If the disparity in hazard pay isn't necessarily a surprise, the manner in which it was determined and announced nevertheless frustrates some healthcare workers.

"Those [hazard pay] numbers, that is the only thing we heard from the government, because they did not call us into a meeting. It is like they are forcing it on us," said one lower-level health care worker, who did not want to comment on the record out of fear of jeopardizing ongoing conversations.

Konneh, the acting minister who announced the hazard pay scale, did not pick up or reply to multiple phone calls and text messages.

Not all health workers agree that striking is the best way to handle the pay complaints. Gloria Stevens of the Liberian Nurses Association said the group would not participate in any strike action.

"Even if they are upset, that would not be the best course to take. ...You cannot abandon the patients, no.
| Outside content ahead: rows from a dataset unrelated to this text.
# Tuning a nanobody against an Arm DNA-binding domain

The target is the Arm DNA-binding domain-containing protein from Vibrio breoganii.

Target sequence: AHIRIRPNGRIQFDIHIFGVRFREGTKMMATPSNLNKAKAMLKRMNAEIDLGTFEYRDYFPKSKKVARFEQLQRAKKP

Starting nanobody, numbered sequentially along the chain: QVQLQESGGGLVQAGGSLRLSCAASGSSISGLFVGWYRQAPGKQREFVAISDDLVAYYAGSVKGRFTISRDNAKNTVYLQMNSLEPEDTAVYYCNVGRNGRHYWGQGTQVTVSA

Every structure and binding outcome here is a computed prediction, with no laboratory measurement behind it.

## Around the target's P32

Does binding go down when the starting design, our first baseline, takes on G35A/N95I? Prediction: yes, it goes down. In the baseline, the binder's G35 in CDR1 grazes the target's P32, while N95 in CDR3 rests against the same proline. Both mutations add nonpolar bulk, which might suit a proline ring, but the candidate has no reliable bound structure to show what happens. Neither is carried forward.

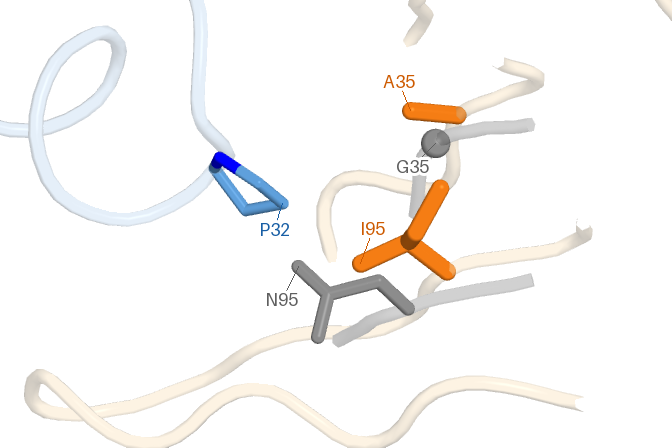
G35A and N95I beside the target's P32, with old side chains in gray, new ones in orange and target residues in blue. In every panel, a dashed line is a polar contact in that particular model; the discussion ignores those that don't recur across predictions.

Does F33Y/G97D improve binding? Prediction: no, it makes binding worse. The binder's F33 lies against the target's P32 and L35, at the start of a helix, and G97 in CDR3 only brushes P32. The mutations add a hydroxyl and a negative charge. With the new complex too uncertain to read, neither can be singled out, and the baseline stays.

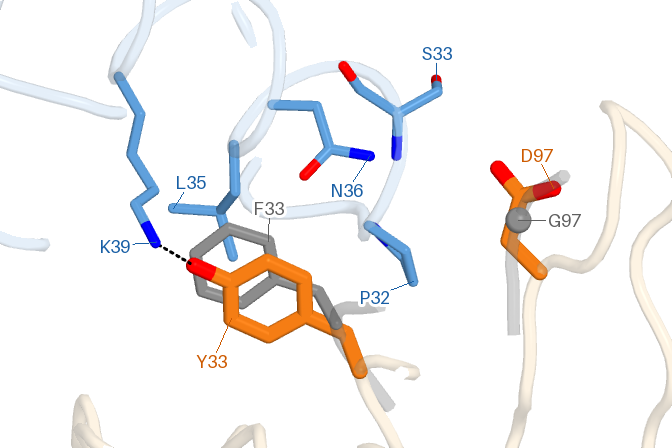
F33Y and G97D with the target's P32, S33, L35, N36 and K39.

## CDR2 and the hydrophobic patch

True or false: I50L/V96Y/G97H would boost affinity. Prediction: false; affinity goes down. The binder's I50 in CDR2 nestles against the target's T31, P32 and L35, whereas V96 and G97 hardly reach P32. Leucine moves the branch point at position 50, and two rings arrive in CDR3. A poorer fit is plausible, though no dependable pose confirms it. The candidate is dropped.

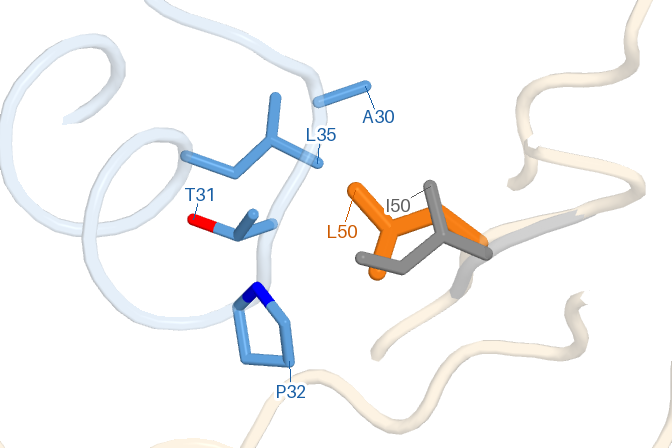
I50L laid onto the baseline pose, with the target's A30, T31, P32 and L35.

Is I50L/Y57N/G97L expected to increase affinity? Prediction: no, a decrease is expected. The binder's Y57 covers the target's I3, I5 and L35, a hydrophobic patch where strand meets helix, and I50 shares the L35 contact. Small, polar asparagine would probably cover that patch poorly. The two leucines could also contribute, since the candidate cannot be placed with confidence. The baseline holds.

You cannot do that," Stevens told BuzzFeed News by telephone from Monrovia. "If other nurses don't know that, that's very sad, especially so when it's a crucial time."

Massaley, a nurse at the Island Clinic Ebola treatment center, feels differently.

"They can always say we must not strike because we took an oath but we want tell them we did not take an oath to live in poverty, we took an oath to save our people but we must benefit too," he said.

Another nurse, Beatrice Chea, said it's not just the danger of the job that's taxing. It's also working in the airtight personal protective equipment (PPE), which can't be worn for more than 45 minutes at a time.

"When you wear this PPE and go into the center, it is like you are draining water from your body. The sweat! If you are not strong, you will [collapse]," she said.